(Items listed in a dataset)
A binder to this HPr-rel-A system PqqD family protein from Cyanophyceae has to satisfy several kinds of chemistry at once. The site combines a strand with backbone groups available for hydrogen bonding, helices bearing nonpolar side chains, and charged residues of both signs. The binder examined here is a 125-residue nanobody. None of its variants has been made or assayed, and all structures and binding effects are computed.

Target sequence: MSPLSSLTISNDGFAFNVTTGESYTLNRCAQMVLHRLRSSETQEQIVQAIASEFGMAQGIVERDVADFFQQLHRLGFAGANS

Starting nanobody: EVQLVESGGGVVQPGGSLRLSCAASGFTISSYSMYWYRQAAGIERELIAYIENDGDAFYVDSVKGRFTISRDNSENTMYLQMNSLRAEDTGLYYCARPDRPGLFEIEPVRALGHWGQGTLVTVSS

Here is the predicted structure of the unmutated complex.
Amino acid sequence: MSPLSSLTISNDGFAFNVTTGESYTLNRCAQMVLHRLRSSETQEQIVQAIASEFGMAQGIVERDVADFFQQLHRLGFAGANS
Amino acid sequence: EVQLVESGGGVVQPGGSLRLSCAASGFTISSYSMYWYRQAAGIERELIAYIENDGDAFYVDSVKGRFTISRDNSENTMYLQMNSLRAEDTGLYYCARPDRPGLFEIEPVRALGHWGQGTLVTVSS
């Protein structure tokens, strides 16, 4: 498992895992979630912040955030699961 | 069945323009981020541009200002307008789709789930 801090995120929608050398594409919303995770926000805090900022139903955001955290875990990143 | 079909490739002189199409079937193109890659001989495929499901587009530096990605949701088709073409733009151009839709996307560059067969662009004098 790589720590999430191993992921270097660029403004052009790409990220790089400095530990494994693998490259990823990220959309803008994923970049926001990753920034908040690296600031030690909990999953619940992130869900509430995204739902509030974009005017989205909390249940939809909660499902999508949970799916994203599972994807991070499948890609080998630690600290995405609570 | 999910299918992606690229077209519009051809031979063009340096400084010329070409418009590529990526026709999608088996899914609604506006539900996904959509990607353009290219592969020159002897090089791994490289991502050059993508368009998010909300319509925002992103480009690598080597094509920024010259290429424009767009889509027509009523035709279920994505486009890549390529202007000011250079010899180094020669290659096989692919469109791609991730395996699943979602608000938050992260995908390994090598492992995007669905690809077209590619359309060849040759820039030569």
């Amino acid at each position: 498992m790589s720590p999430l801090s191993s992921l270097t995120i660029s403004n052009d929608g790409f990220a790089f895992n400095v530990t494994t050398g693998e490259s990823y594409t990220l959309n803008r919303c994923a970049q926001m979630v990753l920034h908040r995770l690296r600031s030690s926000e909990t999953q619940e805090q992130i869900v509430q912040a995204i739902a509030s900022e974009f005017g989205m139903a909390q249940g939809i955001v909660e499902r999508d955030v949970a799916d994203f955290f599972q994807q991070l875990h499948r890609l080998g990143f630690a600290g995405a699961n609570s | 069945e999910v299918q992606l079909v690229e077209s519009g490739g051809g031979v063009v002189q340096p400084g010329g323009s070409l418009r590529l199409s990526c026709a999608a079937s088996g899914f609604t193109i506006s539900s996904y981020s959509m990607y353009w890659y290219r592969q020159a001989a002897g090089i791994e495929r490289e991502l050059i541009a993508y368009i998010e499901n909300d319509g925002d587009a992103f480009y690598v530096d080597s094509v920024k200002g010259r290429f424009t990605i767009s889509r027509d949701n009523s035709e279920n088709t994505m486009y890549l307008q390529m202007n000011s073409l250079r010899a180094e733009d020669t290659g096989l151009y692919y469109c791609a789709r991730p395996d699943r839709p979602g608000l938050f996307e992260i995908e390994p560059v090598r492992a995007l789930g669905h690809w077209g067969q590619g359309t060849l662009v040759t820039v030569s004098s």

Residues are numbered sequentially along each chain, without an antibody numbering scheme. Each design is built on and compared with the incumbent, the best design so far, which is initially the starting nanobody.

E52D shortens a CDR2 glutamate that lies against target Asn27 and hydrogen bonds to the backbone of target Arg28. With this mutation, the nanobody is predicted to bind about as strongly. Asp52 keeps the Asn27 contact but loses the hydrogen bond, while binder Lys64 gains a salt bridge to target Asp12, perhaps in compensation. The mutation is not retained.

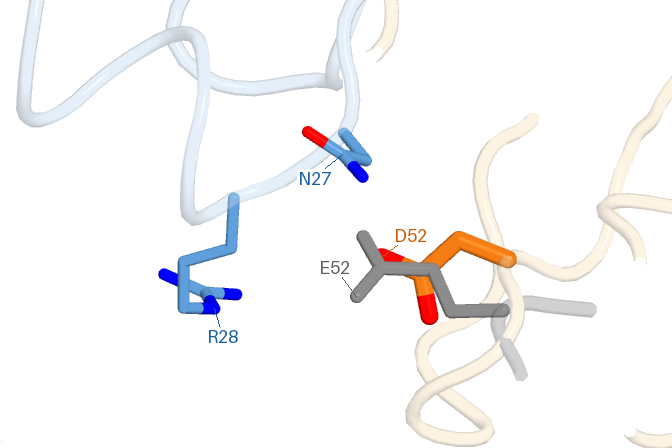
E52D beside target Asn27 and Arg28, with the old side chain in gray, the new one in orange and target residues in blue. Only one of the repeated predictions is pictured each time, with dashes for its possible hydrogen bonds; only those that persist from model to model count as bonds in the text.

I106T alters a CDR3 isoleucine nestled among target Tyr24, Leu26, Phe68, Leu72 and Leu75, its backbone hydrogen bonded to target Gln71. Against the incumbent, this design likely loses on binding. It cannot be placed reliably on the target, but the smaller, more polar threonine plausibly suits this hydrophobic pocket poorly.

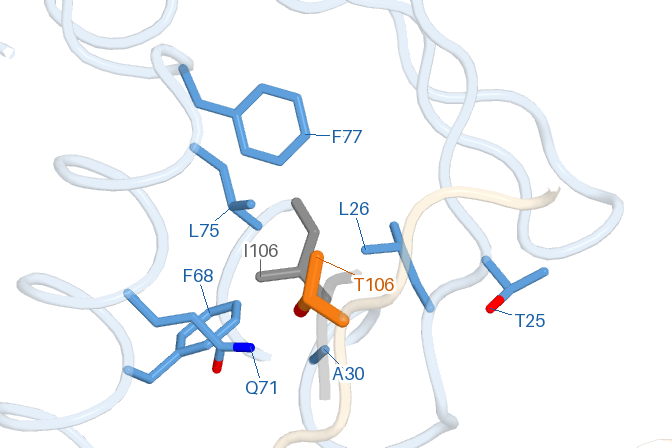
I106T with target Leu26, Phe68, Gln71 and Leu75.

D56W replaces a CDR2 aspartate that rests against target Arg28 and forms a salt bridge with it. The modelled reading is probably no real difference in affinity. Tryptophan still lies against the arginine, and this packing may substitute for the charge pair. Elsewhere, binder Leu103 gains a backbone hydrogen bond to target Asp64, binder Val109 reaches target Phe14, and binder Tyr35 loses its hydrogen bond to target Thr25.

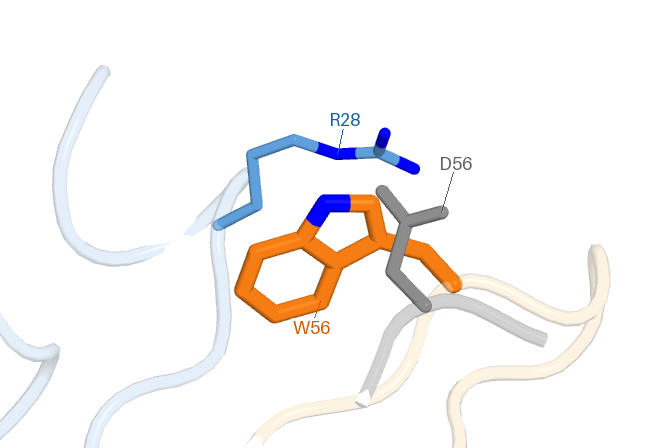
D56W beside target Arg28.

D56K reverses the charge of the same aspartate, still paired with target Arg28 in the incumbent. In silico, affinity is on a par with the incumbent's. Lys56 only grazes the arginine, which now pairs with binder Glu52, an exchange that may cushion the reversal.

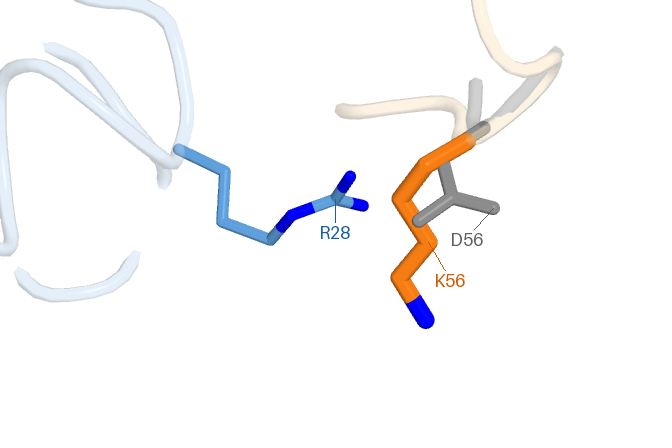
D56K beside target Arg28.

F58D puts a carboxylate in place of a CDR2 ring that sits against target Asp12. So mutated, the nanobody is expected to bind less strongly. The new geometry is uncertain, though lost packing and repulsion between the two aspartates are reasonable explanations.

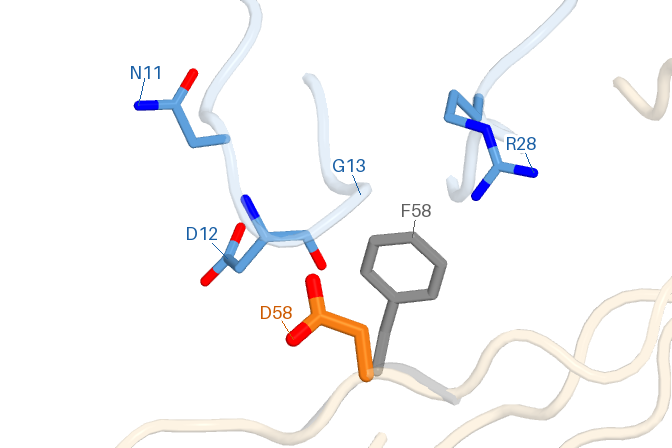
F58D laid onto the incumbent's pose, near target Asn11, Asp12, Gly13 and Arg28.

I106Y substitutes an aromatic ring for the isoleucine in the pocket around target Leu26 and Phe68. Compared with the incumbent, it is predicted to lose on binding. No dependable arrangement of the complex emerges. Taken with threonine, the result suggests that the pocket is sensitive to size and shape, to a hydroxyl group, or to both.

*Task details*. Only one stretch of the data is wanted: write out exactly the lines from the one holding "I106T with target" through the one holding "D56W beside target Arg28.", both included, without the pictures.

*Written answer*.
I106T with target Leu26, Phe68, Gln71 and Leu75.

D56W replaces a CDR2 aspartate that rests against target Arg28 and forms a salt bridge with it. The modelled reading is probably no real difference in affinity. Tryptophan still lies against the arginine, and this packing may substitute for the charge pair. Elsewhere, binder Leu103 gains a backbone hydrogen bond to target Asp64, binder Val109 reaches target Phe14, and binder Tyr35 loses its hydrogen bond to target Thr25.

D56W beside target Arg28.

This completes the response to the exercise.